In any case, the following day he was forced to land. He’d shipped a lot of water in the little rowing boat. All the things would get too wet, conditions that made the rowing hard. A boat that’s holding water doesn’t only weigh a lot, but it handles very badly and can heel at any movement. It’s a curse in every sense.

He checked the line and felt the drag of something on the end. He decided not to bring it in until he reached the shore. He was looking at the boat, and did so for a good while, without deciding anything. He didn’t know whether to turn the boat or use the tin to empty it. He wasn’t very keen on having to take out all the things. He chose the latter course. But first he pulled the line in. He had two yellow catfish and a patí weighing a kilo. Thinking better about it all, it made a lot more sense to make a fire here and eat, and then go on his way. The idea perked him up a bit and so he set to empty all his things out of the boat. When he’d nearly finished, he went to gather branches and then he lit the fire. He filled the kettle half-full and he set it on the fire. He stuck two forked sticks in the ground and spanned them with a green branch, on which he hung the kettle.

While the water boiled, he finished emptying the boat. Then he drank some maté. He lay down on the beach and enjoyed the murmur of the sand, and the wind from the south-east that cleaved the air around his face.

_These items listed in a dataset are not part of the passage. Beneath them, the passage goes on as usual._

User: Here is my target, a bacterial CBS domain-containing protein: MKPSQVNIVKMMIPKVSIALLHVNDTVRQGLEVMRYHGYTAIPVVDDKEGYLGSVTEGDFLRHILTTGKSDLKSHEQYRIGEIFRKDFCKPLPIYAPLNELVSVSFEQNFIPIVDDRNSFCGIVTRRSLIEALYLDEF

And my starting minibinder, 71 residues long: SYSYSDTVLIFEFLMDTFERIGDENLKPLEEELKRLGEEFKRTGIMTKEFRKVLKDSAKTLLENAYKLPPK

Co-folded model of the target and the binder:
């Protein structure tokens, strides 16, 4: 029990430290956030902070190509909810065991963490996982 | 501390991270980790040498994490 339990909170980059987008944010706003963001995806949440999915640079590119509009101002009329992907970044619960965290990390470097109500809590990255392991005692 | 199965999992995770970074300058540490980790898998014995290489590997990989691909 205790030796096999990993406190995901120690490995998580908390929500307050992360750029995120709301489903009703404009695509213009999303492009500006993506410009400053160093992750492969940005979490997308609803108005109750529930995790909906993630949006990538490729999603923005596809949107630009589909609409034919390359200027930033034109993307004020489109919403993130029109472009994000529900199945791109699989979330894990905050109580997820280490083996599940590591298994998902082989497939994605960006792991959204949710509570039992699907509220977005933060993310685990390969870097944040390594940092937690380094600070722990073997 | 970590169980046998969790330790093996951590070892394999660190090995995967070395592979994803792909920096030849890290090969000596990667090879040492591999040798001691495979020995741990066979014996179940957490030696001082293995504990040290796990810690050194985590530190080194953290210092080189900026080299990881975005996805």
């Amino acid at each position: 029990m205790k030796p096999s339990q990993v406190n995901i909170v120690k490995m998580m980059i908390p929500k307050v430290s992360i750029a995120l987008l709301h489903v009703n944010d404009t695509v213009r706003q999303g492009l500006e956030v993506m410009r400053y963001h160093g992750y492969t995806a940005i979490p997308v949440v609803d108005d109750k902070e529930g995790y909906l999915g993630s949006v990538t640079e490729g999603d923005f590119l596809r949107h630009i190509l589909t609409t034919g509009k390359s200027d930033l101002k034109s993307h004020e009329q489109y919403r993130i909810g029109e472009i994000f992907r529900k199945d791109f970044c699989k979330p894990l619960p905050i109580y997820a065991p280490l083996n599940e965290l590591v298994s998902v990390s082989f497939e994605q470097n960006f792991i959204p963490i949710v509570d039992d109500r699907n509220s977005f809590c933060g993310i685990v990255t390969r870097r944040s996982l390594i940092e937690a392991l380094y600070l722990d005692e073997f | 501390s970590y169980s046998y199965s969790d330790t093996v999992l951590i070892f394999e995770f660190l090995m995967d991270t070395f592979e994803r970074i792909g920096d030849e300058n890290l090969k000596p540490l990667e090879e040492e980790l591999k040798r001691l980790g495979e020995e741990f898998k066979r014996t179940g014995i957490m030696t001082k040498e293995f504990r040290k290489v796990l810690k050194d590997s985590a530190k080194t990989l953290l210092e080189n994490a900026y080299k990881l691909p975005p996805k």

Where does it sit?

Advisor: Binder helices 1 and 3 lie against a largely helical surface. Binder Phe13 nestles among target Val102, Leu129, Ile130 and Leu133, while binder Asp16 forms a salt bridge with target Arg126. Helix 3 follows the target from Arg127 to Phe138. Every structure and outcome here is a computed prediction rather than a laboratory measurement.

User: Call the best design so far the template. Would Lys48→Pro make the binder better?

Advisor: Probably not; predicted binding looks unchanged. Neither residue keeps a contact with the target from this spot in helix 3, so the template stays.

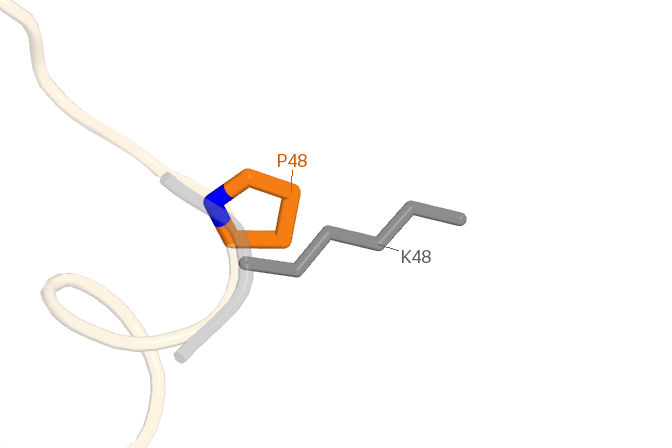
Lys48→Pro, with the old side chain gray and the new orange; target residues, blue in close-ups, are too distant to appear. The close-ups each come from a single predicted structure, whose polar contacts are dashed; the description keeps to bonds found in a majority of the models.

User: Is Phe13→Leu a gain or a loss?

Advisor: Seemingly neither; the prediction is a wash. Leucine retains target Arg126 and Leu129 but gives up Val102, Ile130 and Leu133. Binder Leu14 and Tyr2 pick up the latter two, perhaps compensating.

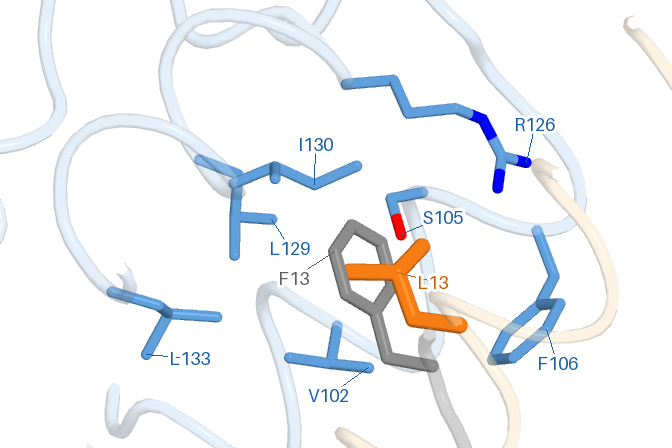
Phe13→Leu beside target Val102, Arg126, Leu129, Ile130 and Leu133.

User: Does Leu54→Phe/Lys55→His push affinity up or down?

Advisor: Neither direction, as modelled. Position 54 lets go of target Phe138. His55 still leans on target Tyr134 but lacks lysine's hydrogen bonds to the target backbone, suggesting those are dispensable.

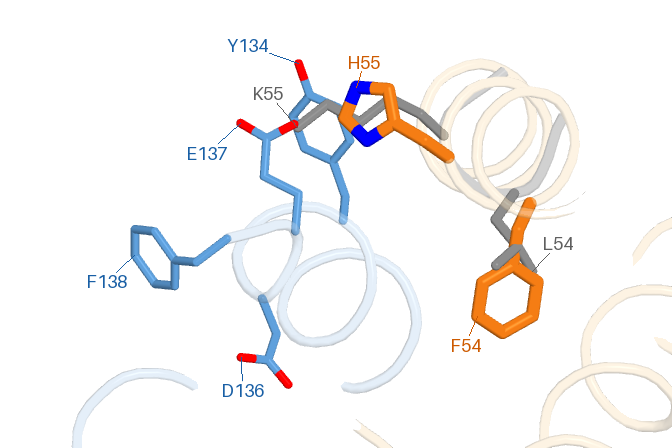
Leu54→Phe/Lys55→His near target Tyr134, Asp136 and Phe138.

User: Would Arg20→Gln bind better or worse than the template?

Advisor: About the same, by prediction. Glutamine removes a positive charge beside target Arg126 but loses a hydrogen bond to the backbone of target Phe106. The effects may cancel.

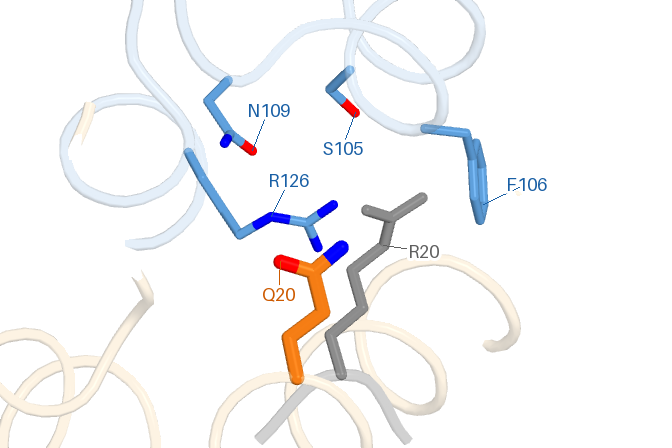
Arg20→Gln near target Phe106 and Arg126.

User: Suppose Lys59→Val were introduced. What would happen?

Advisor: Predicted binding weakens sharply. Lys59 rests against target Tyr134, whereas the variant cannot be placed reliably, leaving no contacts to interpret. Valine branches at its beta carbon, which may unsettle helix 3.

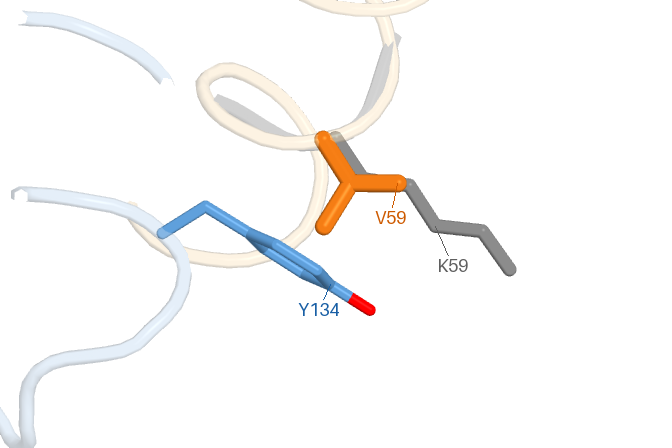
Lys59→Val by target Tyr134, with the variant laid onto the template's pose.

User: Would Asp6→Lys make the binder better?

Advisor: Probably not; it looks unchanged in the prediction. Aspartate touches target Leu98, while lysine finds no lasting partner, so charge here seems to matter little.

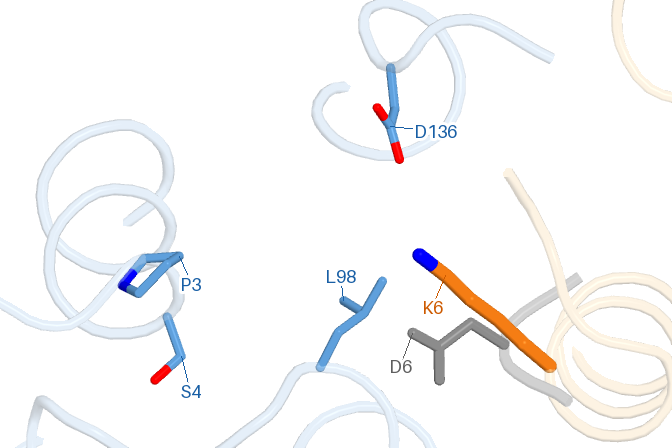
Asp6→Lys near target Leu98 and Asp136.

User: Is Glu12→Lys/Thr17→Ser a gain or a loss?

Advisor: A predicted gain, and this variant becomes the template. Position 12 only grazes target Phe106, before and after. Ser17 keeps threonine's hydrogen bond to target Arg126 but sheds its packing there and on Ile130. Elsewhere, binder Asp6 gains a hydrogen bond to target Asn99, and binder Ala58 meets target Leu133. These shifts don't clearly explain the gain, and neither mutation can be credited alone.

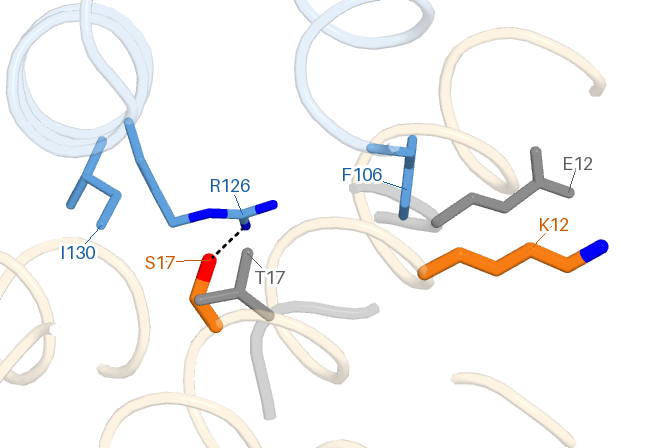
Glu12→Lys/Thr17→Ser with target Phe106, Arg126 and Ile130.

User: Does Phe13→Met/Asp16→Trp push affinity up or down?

He finished with the maté and set to clean the fish. If you haven’t got the mood for it, there’s nothing more disagreeable than having to clean a fish. He kept one of the catfish, putting it to one side, for later use as bait. Then he grilled the other one with the patí. In fact he’d cleaned them well. He sprinkled the fillets with boiling water to get rid of all the odour, salted them and pierced them with a stick to hold them open on the grill.